De toewijzing van een identificatiegever aan een bepaalde antenne van de auto wordt automatisch uitgevoerd. Hiertoe worden de antennes van de auto gefaseerd met radiografische signalen aangestuurd. Door de fasering ontstaat voor elke antenne een tijdvenster, waarin en door deze antenne opgespoorde ID-gever kan antwoorden. Aan de hand van het antwoord van de identificatiegever binnen dit tijdvenster kan de positie van de ID-gever van een zendantenne worden toegekend.
Na het ontvangen van een radiografisch signaal van de toegewezen zendantenne van de auto stuurt de ID-gever-zender een radiografische code terug. Bij ontvangst van de correcte gegevens door de ontvanger van de radiografische afstandsbediening in de auto wordt de functie vrijgegeven. Op deze wijze wordt, zonder de afstandsbediening te bedienen, de toegangs- of startautorisatie verleent.
De capacitieve sensor in de buitenhandgreep wordt bij een herhaalde bediening uitgeschakeld. Dit heeft tot gevolg dat de klant bij het openen van het portier een vertraging bemerkt. De speelbescherming wordt uiterlijk bij het ontgrendelen van de centrale vergrendeling teruggezet.
Als de centrale vergrendeling binnen 2 minuten 20 keer van de toestand ONTGRENDELD naar VERGRENDELD gaat, kan de auto gedurende circa 2 minuten niet meer worden ontgrendeld. Is de herhaalblokkering actief, dan kan bij de E65 het portier nog worden geopend, omdat hier de elektromotor, die het openen ondersteunt, nog wordt aangestuurd en deze de grendelpal omhoog beweegt. Het is mogelijk dat de toestand optreedt dat het portier geopend is, maar de vergrendelingsknop op VERGRENDELD staat.
Deze elektrische hulpmotor wordt na 50 maal te zijn aangestuurd geblokkeerd. Dit treedt op als het portier bij een ontgrendelde auto herhaaldelijk wordt geopend.
Bij het Comfort Access systeem moeten de volgende componenten worden geïnitialiseerd.
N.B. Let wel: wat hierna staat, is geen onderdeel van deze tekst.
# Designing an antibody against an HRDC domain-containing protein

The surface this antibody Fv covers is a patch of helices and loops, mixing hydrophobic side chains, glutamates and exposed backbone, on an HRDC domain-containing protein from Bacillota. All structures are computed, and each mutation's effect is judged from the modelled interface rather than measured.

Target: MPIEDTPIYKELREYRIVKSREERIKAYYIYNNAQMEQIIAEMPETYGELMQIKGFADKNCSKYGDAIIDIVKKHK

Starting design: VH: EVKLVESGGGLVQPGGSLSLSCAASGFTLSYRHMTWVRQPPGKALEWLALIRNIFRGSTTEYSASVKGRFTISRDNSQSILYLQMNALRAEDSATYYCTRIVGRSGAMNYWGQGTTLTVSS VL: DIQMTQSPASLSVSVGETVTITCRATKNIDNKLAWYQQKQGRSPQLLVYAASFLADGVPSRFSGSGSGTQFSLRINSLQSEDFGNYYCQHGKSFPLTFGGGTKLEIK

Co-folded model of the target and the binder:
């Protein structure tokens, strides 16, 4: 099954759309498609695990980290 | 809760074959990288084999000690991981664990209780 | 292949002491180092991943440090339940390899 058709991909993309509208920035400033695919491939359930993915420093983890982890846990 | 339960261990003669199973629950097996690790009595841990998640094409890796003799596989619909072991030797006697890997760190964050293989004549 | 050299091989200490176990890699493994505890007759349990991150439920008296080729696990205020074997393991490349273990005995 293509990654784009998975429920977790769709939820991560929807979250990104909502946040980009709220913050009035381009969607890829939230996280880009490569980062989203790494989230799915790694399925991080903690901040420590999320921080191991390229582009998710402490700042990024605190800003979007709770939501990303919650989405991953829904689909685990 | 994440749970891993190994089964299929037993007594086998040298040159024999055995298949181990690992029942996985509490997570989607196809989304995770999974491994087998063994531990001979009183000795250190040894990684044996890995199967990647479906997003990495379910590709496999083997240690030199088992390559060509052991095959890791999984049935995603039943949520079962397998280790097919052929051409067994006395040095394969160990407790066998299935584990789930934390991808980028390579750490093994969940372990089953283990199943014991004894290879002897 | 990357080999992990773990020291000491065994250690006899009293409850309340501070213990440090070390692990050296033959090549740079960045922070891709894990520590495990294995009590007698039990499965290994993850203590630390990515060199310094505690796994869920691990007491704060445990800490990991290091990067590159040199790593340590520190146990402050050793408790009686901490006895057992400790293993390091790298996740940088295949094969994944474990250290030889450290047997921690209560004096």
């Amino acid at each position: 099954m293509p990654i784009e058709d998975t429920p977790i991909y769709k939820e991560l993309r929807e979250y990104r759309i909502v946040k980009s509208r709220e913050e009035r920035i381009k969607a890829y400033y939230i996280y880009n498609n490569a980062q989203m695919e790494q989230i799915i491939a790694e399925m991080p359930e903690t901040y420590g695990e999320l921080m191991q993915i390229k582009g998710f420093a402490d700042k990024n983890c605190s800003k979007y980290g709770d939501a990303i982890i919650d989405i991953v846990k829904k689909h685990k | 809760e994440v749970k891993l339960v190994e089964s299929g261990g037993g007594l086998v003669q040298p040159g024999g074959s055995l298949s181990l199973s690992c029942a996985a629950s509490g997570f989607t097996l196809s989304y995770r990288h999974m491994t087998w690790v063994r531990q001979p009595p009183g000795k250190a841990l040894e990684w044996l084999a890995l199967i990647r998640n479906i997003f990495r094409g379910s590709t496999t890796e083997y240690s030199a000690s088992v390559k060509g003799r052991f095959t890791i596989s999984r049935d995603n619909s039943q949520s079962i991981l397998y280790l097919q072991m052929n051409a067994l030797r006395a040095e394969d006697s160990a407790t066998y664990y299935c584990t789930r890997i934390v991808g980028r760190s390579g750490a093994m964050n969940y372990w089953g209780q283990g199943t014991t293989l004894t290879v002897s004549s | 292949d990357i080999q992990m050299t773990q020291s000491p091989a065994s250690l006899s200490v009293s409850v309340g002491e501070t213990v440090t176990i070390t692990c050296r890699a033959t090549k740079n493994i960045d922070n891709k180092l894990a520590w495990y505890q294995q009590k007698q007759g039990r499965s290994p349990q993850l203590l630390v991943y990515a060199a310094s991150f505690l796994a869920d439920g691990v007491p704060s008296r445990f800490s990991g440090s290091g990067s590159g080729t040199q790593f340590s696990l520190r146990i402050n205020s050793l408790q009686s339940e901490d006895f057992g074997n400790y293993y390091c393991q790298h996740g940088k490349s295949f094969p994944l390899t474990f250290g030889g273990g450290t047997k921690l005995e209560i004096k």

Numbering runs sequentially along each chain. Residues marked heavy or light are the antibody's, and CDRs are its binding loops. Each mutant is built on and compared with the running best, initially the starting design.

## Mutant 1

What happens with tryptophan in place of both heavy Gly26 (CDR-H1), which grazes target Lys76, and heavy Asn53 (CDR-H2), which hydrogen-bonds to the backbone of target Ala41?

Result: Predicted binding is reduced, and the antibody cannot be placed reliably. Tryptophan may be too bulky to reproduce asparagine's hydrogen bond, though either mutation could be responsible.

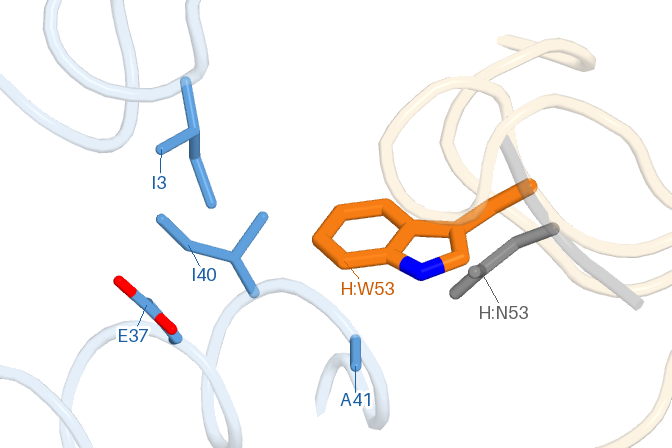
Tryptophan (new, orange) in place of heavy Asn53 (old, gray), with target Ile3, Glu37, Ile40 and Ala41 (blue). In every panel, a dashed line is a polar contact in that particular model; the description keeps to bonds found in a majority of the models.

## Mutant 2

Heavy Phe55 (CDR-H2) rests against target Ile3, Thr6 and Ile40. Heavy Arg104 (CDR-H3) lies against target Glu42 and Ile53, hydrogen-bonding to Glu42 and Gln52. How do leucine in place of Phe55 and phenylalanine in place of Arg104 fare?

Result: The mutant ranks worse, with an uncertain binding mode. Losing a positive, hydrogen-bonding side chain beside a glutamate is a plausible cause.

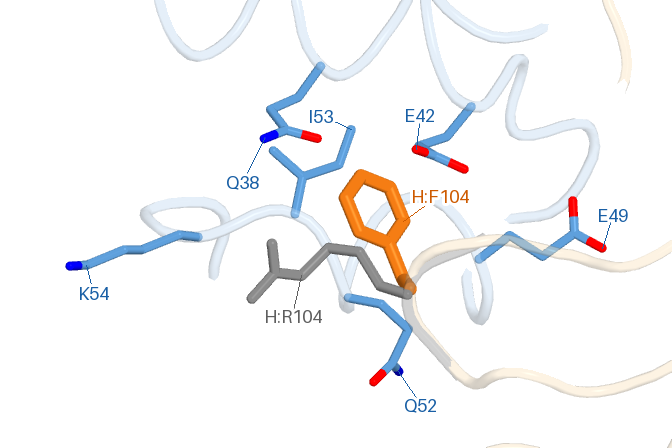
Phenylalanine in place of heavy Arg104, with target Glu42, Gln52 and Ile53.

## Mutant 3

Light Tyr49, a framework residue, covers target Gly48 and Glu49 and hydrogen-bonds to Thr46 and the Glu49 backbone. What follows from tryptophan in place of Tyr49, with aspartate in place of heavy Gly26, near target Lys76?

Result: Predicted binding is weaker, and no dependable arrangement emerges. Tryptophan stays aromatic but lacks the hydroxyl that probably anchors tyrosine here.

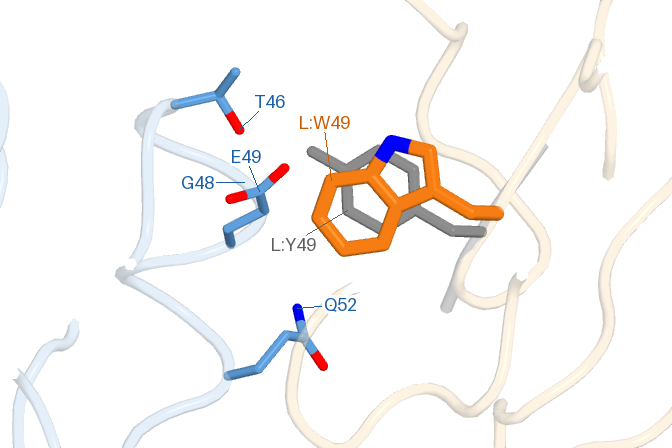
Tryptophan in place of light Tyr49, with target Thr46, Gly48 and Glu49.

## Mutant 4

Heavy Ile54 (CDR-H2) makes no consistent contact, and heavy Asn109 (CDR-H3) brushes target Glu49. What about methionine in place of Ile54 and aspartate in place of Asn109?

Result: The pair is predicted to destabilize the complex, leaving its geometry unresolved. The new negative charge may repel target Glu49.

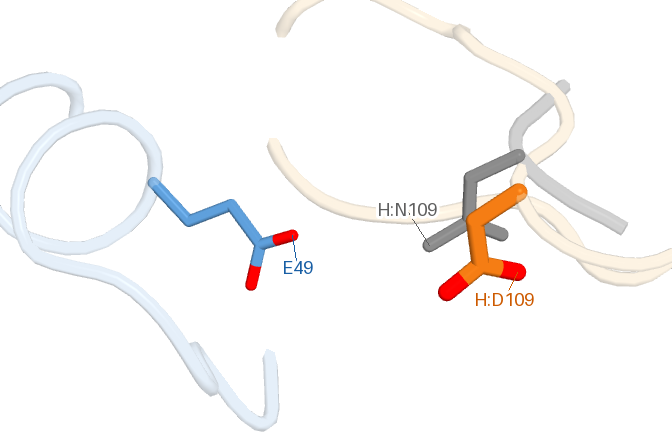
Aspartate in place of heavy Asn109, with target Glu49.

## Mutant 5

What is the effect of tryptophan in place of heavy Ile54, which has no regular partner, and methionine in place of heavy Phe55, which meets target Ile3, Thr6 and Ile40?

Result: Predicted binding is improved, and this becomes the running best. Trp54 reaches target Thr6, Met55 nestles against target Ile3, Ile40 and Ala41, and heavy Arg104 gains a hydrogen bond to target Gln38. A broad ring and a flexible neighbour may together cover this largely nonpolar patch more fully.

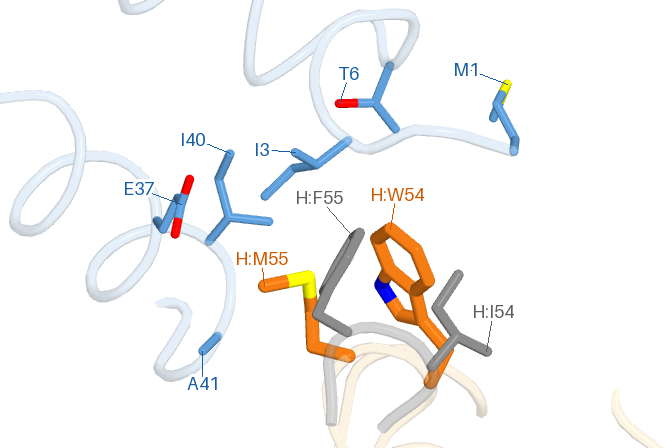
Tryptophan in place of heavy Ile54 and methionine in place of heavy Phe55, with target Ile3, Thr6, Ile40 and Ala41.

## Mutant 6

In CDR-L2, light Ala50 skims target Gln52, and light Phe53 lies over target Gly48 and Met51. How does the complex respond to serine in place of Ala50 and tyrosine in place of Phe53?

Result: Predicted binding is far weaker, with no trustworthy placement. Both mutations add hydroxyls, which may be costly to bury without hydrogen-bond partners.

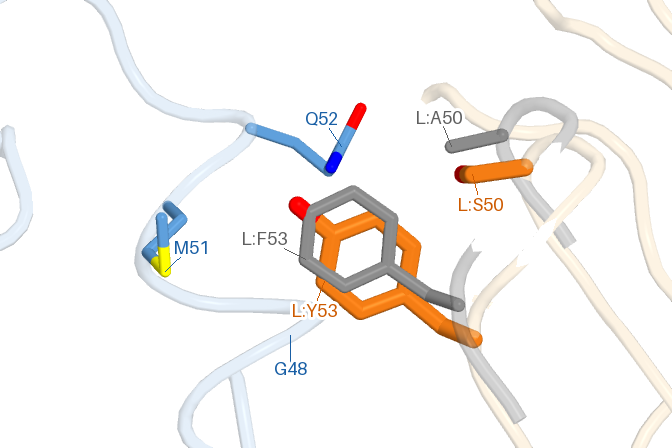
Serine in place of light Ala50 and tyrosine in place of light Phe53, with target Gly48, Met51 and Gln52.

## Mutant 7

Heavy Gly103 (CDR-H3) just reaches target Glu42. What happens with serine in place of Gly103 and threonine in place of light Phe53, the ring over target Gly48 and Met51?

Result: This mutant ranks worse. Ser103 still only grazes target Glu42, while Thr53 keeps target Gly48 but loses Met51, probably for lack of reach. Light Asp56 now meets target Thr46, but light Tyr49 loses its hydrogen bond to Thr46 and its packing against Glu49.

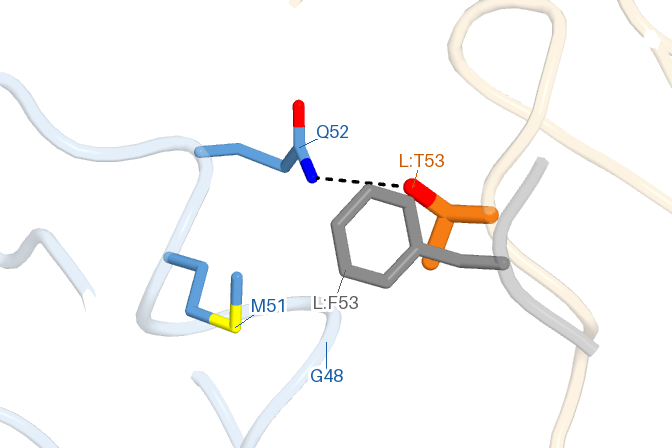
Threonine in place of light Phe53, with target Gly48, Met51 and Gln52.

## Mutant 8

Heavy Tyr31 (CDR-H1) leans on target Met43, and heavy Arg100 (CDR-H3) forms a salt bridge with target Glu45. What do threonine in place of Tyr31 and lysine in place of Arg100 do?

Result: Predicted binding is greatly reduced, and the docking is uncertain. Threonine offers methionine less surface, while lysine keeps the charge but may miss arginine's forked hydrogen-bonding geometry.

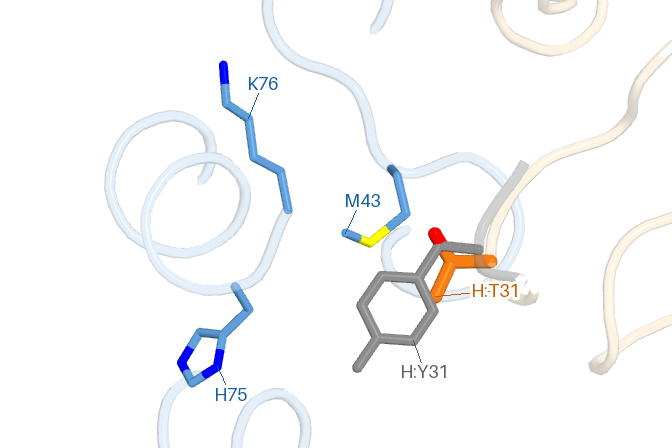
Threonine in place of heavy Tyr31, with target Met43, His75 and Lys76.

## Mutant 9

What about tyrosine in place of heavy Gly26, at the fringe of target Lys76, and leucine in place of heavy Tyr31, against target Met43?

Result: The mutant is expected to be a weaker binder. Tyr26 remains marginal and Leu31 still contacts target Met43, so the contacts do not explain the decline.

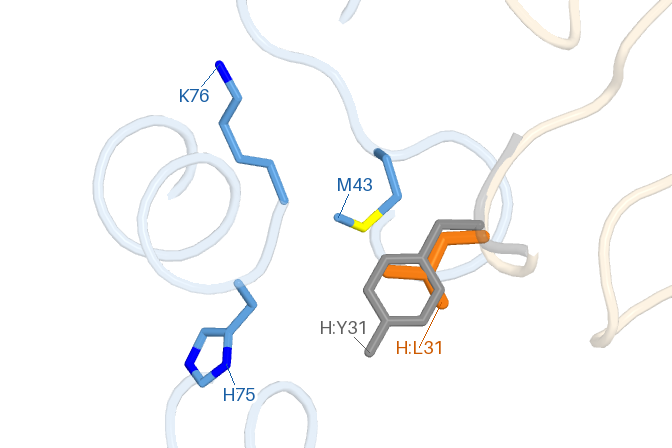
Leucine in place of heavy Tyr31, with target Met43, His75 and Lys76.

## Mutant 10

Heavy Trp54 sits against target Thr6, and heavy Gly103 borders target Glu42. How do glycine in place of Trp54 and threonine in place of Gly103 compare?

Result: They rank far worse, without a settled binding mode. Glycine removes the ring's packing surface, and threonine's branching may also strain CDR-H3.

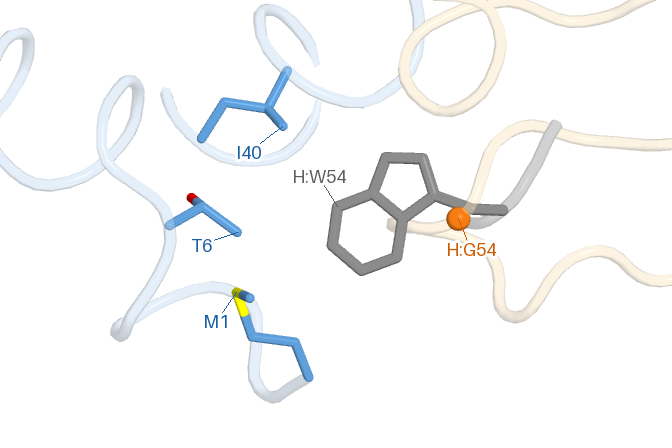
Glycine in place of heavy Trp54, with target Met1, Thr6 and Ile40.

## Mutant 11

Na het vervangen van de Comfort Access regeleenheid of een buitenhandgreep moet een initialisering worden uitgevoerd. Het activeren van de initialisering gebeurt door het schakelen van klem 0 op klem R. Bij het schakelen van klem R verstuurt de Car Access regeleenheid de initialisering automatisch naar de Comfort Access regeleenheid en deze stuurt ze weer naar de buitenhandgreep. Bovendien is het mogelijk om via diagnose-objecten / servicefuncties / Comfort Access / initialisering de initialisering van de regeleenheid via een testmoduul uit te voeren. De initialisering kan in deze testmoduul worden gecontroleerd.